Portugal, current holder of the EU president, is calling on the rest of the union to adopt the emission targets set out by the UK in its proposed climate change bill.
According to reports in today's Guardian, Portugal's trade and energy minister, Manuel Pinto, said the EU should endorse the UK target of cutting emissions by 60 per cent by 2050.
Currently, the EU is working towards cutting emissions by 20 per cent by 2020 while also generating 20 per cent of its energy mix from renewable sources.
The calls come a week after the European Commission unveiled a major energy strategy designed to bolster the research and development of low-carbon energy technologies.
The Strategic Energy Technology Plan aims to tackle the problem of "under-funded, dispersed and badly coordinated" EU energy research by integrating clean energy R&D efforts and launching a European Energy Research Alliance to "ensure much greater cooperation among energy research organisations as well as improved planning and foresight at European level for energy infrastructure and systems" .
The Commission added that it recognised the need for greater funding of R &D into low-carbon energy technologies and promised to outline plans to provide more finance for such projects next year.

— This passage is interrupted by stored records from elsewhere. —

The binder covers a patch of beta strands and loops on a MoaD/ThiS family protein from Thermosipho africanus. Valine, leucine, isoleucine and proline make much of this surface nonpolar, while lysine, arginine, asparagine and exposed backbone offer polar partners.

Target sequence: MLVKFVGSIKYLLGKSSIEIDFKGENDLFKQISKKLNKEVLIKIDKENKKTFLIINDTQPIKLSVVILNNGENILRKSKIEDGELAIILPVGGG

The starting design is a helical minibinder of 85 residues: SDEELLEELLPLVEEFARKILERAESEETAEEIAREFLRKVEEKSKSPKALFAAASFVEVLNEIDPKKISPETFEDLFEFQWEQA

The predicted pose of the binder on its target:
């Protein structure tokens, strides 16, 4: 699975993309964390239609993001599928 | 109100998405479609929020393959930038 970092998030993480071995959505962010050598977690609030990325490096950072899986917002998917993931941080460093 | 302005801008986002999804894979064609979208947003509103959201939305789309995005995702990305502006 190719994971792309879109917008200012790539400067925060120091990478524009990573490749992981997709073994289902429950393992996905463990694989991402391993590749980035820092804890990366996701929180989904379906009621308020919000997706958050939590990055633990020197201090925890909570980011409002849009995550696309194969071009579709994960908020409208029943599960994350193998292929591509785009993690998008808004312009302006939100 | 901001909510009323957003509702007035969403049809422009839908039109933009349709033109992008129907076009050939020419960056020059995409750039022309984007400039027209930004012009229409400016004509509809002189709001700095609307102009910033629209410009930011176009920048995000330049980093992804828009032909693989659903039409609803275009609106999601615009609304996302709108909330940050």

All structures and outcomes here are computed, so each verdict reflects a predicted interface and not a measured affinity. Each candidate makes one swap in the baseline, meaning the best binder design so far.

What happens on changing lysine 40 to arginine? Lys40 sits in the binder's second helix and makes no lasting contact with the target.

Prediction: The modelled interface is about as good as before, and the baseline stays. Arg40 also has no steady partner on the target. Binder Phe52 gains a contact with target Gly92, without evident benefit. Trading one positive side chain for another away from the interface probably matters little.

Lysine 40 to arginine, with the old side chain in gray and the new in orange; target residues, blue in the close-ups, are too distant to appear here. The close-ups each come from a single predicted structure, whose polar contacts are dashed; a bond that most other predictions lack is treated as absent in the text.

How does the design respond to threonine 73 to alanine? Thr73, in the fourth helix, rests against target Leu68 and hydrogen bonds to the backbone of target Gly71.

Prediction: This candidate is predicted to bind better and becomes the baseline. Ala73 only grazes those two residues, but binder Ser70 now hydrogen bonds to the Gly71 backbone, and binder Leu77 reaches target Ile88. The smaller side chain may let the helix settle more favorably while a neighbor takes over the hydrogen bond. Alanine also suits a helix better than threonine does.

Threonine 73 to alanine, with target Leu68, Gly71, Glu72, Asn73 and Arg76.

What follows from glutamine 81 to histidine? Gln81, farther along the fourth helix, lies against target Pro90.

"We have the chance to be world leaders in low-carbon technologies, but if Europe doesn't act together more effectively, we will squander that opportunity and the economic benefits of the transition to a low-carbon economy will go elsewhere," warned Janez Potočnik, Commissioner for Science and Research at the European Commission. "The ideas that the Commission is putting forward today will allow Europe to develop a world-class portfolio of affordable, clean, efficient and low-emission energy technologies."
In separate news, UK prime minister Gordon Brown risked denting his recently bolstered green credentials by declaring his unequivocal support for a third runway at Heathrow.
Speaking at the annual CBI conference, Brown said that while the government was committed to pulling aviation into the EU's emissions trading scheme it also had to respond to "a clear business imperative and increase capacity at our airports".
However, environmentalists slammed the move, arguing that it was in contradiction to his commitment last week to make the UK a low-carbon economy.
Friends of the Earth director Tony Juniper described the prime minister's speech as "confusing and deeply worrying". "Last week [Brown] talked about making Britain a world leader in developing a low-carbon economy," he added. " But allowing airports to expand will seriously threaten our targets for cutting carbon dioxide emissions."
But business leaders are likely to welcome the move. Speaking ahead of the pubication of its major new report on climate change, CBI director general Richard Lambert said that the CBI would continue to call for a third runway at Heathrow while promoting improved aviation technologies and air traffic control initiatives designed to cut carbon emissions.